OBJETIVO DO TRABALHO:
Identificar modelos de atendimento ao parto e nascimento mais comuns, e as intervenções obstétricas mais rotineiras. Analisar o impacto das intervenções obstétricas nas experiências das mulheres.
MÉTODOS:
Foram organizadas rodas de diálogos com a participação de mulheres que relataram suas experiências de parto e/ou cesárea, e profissionais da assistência ao parto e nascimento, que falaram sobre suas práticas. Os eventos eram abertos ao público, e houve debates em todas as rodas.
Os relatos foram gravados e transcritos, com a autorização das mulheres e profissionais. Foi feita análise de conteúdo dos relatos, percebendo-se quais os temas mais recorrentes.
Buscou-se identificar a repetição de modelos diferenciados de atendimento, e as diferentes repercussões destes modelos nos sentidos dados pelas mulheres às suas experiências.
RESULTADOS E DISCUSSÃO:
Pode-se perceber que as intervenções feitas no atendimento ao parto eram centrais na forma como as mulheres davam sentido as suas experiências – quanto mais intervenções, mais negativas eram as lembranças.
Percebeu-se a existência de três padrões de atendimento mais recorrentes: o tecnocrático, o humanizado e o da tradição. O primeiro, o mais comum, está centrado na atuação do obstetra, em ambiente hospitalar, e costumeiramente vem acompanhado de intervenções que buscam resultados em curto prazo, com a aceleração da duração do trabalho de parto e parto. Estas intervenções podem causar desconforto à mulher, que tem o seu bem-estar, na maioria das vezes, deixado em segundo plano.

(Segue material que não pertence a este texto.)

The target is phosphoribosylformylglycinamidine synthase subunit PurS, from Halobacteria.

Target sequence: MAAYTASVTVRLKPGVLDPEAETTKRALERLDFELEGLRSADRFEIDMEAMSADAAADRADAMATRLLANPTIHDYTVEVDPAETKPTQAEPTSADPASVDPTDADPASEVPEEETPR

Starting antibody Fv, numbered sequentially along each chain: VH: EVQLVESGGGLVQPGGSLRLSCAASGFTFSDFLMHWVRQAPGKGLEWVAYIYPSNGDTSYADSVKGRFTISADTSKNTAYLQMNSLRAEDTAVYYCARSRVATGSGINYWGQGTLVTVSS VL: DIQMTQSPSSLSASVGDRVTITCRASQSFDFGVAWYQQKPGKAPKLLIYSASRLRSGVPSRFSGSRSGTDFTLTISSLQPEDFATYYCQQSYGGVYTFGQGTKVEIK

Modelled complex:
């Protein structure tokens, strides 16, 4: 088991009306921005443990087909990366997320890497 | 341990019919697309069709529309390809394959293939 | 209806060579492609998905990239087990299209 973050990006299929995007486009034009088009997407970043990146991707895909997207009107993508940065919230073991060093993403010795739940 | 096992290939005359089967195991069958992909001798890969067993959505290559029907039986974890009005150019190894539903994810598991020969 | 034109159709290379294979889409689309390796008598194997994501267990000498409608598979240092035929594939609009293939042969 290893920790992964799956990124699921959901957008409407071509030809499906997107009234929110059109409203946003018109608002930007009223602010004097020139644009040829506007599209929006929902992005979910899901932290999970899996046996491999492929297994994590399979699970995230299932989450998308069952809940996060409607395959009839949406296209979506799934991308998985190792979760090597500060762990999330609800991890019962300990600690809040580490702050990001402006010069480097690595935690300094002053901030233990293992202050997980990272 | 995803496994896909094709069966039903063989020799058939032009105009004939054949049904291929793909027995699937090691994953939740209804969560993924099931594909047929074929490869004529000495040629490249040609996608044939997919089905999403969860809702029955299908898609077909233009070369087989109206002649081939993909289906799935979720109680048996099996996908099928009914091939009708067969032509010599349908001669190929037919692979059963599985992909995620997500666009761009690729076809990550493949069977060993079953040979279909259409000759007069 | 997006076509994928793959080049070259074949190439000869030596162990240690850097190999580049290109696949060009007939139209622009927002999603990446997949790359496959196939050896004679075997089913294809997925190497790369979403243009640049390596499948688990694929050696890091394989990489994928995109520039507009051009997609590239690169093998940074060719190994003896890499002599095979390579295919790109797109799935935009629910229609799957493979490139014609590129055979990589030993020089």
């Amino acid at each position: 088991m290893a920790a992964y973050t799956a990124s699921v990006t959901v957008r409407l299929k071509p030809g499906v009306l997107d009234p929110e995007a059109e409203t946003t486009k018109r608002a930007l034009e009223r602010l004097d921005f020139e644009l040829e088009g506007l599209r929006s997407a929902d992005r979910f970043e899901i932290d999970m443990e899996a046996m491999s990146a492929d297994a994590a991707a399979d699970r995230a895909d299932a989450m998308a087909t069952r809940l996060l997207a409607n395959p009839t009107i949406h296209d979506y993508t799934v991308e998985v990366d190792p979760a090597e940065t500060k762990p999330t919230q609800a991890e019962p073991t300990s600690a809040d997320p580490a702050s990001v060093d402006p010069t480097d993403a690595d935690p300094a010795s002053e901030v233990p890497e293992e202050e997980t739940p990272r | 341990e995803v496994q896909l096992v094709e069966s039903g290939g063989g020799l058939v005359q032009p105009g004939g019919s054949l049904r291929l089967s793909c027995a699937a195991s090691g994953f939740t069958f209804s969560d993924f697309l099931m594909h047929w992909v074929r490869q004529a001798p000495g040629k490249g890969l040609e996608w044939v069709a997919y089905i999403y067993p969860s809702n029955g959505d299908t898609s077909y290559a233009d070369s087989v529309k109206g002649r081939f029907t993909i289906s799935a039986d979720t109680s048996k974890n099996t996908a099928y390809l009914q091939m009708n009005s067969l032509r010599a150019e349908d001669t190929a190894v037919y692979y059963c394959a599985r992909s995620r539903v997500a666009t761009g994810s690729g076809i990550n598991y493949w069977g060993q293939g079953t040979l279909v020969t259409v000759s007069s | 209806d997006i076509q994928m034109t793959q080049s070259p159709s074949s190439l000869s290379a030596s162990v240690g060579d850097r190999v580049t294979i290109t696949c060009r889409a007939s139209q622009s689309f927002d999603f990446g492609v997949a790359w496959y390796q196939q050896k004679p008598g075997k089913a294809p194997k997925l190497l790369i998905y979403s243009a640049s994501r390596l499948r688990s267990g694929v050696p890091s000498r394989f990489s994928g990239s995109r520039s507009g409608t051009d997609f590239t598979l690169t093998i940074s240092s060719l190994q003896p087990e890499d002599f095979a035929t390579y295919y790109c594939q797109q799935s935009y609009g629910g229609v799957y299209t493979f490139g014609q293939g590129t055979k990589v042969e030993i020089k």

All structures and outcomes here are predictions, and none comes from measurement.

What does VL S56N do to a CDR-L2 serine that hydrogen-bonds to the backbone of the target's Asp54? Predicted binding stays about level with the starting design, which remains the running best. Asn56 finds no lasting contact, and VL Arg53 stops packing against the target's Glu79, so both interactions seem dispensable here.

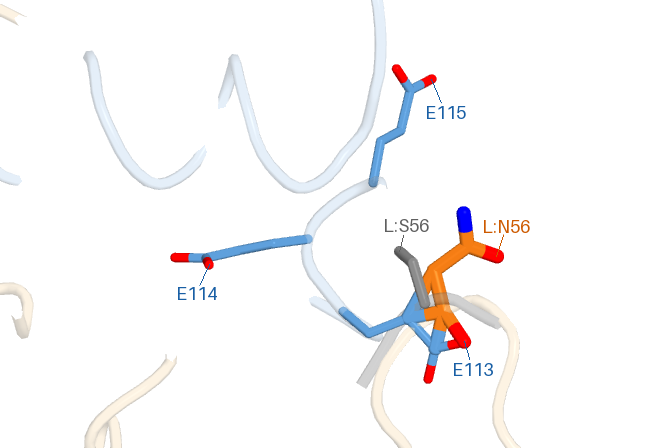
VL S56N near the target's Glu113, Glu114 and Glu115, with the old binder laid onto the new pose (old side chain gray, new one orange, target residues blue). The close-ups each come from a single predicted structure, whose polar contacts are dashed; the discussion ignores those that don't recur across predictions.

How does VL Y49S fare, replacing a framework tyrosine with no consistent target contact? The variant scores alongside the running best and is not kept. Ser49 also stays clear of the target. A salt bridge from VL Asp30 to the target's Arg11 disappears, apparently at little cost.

Outro modelo seria o da "tradição", perpetuado pela atuação das parteiras tradicionais, e que mescla procedimentos aprendidos empiricamente e pela oralidade de geração a geração, com novas práticas aprendidas em cursos de capacitação e no diálogo com outros profissionais que atuam no mesmo campo.
Por fim, o modelo mais recente seria o "humanizado", que defende o protagonismo da mulher em suas experiências, podendo mesclar as necessidades da mulher e da instituição que a está atendendo, ou seja, as decisões são tomadas de forma conjunta entre profissional e paciente.
CONCLUSÕES:
Concluímos que a riqueza do trabalho com os relatos de parto está na forma como eles são significativos tanto na elaboração das experiências quanto na construção das memórias das mulheres, o que vai além de classificações prévias.

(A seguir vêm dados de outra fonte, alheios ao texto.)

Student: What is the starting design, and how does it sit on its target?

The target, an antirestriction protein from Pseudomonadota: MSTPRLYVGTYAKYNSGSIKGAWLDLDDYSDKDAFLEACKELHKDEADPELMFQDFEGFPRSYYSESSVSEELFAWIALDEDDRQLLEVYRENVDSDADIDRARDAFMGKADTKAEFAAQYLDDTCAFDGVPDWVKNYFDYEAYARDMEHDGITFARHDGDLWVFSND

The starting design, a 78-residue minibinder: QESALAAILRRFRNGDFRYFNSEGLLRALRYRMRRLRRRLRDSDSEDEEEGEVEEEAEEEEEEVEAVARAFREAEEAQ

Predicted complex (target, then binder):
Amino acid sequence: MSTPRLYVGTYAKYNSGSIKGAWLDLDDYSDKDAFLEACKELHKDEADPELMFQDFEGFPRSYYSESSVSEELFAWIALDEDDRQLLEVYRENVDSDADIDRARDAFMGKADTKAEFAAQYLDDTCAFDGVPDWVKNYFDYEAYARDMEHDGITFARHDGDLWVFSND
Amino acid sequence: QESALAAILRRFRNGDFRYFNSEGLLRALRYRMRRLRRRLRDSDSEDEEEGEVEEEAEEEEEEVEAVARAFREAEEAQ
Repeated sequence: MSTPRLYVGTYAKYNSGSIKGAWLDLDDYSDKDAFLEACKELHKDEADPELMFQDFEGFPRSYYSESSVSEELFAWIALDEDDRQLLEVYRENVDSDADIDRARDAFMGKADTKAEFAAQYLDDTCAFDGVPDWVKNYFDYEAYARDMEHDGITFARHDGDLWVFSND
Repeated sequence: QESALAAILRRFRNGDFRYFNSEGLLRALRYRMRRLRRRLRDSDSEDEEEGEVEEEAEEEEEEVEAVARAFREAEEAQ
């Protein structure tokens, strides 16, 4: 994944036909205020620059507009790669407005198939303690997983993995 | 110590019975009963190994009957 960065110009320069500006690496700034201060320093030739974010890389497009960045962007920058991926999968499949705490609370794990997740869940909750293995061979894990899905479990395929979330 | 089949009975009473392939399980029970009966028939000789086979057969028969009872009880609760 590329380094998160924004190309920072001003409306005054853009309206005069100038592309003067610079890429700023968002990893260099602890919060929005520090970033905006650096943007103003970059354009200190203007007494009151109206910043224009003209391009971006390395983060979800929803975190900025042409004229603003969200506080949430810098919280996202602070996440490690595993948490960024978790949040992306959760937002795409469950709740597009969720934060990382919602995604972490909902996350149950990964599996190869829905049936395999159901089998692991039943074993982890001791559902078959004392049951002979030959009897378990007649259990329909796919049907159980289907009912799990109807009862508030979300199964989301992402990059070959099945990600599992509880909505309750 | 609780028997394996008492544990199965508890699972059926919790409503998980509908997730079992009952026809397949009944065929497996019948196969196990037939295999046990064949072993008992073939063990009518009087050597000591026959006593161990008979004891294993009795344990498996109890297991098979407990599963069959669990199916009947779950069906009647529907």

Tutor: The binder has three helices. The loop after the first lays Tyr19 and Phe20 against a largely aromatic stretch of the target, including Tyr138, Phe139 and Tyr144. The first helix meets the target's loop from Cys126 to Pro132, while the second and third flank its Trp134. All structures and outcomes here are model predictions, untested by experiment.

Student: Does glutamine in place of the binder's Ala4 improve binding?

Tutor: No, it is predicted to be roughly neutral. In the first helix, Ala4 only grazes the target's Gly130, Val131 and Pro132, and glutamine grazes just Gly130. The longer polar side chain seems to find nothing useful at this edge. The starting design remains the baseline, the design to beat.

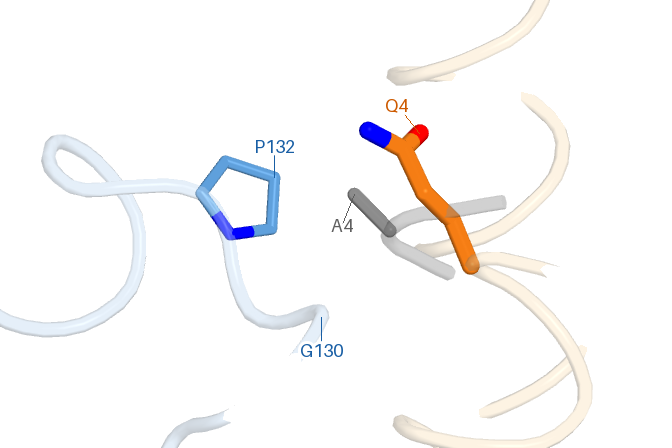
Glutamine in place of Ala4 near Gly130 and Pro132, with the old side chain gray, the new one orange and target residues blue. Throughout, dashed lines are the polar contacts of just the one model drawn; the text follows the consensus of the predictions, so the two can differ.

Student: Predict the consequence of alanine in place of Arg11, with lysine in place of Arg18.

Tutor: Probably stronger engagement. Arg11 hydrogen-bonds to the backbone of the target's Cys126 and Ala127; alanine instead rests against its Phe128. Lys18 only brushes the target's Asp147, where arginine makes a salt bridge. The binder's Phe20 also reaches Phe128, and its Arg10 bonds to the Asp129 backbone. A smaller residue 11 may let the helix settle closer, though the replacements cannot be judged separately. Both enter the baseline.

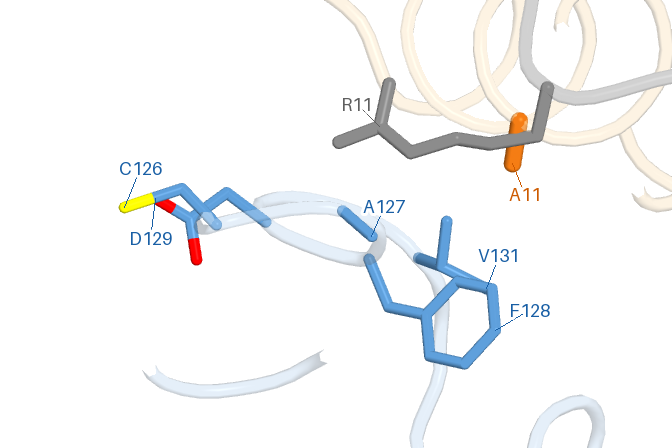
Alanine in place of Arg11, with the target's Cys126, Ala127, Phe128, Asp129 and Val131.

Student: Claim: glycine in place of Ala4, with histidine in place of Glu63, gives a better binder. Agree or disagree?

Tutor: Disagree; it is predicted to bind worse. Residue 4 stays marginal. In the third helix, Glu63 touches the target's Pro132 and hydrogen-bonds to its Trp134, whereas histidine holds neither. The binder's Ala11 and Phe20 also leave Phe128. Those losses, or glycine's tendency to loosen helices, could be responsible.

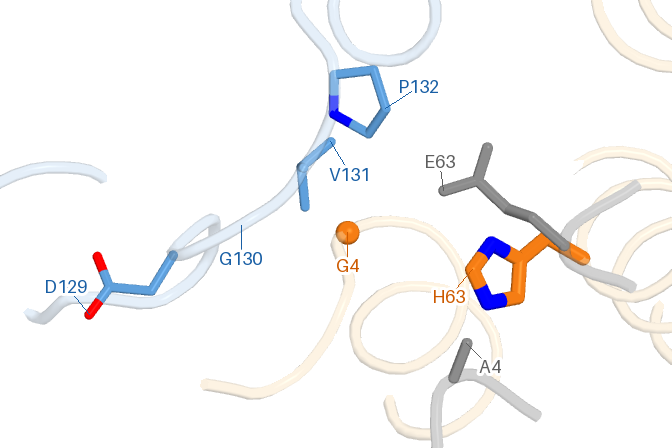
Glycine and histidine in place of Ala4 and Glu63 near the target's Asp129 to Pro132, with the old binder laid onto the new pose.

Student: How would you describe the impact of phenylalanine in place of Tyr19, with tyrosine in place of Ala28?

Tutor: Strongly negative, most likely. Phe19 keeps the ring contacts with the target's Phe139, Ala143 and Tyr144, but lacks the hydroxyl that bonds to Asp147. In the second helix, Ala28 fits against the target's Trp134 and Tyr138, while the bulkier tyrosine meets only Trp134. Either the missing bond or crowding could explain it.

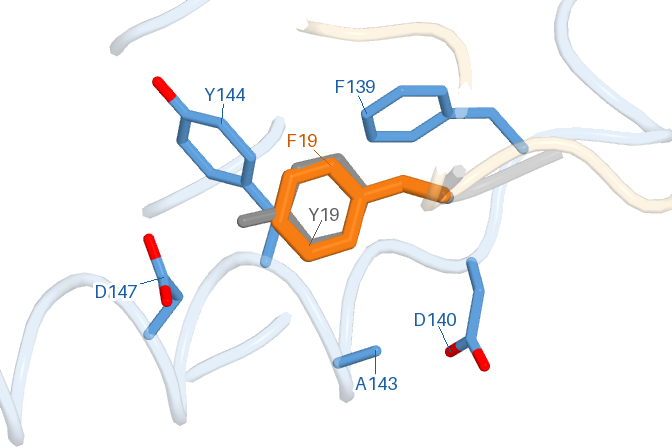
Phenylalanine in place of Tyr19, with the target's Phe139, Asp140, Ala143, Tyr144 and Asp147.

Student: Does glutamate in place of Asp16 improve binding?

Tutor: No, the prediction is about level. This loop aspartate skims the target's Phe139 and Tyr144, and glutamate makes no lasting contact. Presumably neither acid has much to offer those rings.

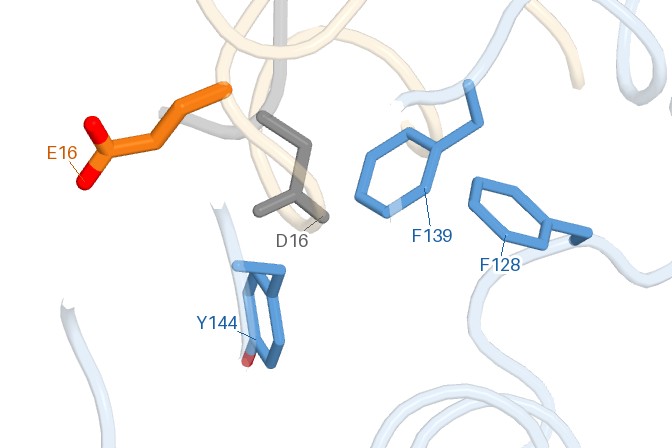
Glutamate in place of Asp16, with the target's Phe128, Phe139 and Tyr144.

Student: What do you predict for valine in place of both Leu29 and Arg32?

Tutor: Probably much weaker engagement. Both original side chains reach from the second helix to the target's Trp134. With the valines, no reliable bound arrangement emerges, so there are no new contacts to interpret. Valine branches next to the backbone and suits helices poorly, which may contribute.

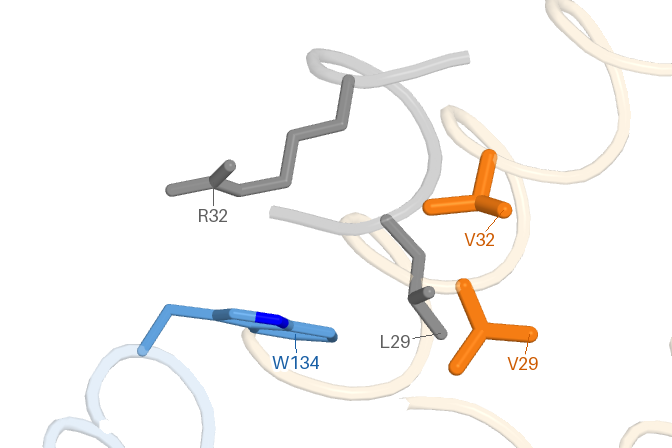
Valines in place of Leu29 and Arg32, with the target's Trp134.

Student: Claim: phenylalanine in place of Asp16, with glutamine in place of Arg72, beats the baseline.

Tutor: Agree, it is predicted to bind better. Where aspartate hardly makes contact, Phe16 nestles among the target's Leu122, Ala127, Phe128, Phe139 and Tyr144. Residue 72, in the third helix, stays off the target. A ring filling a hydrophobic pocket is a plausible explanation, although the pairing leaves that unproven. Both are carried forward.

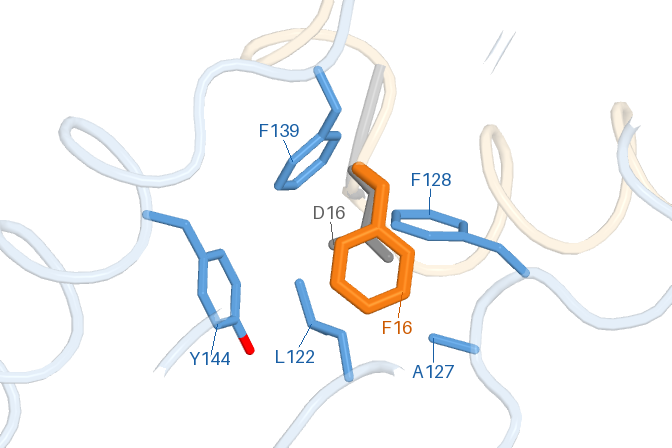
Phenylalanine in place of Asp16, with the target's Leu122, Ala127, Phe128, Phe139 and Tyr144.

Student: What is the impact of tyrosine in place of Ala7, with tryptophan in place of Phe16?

No entanto, o atendimento tecnocrático, através das intervenções feitas sem consentimento da parturiente, deixa marcas físicas e emocionais nas mulheres. Em contraponto, as experiências de parto natural, sem intervenções, são lembradas como eventos profundamente significativos do curso da vida das mulheres, não apenas pela emoção da chegada do bebê, mas também como forma de empoderamento feminino.
Neste sentido, percebemos que o parto humanizado tem representado uma possibilidade de rever papeis tradicionais de gênero, ao tirar do parto seu sentido horrendo e de sofrimento. Segundo Simone Diniz (2012), comentando uma pesquisa na qual os homens diziam que a melhor coisa em ser homem é não dar à luz “se as mulheres podem tudo que os homens podem, e além do que o parto pode ser até uma coisa quase divertida, orgásmica etc., o que é que sobra de vantagem para a identidade masculina? A desconstrução da ideia do parto como maldição e sofrimento é uma ameaça conceitual de gênero extraordinária.”
Palavras-chave: Relato de parto, Movimento de humanização do parto e do nascimento, Protagonismo feminino.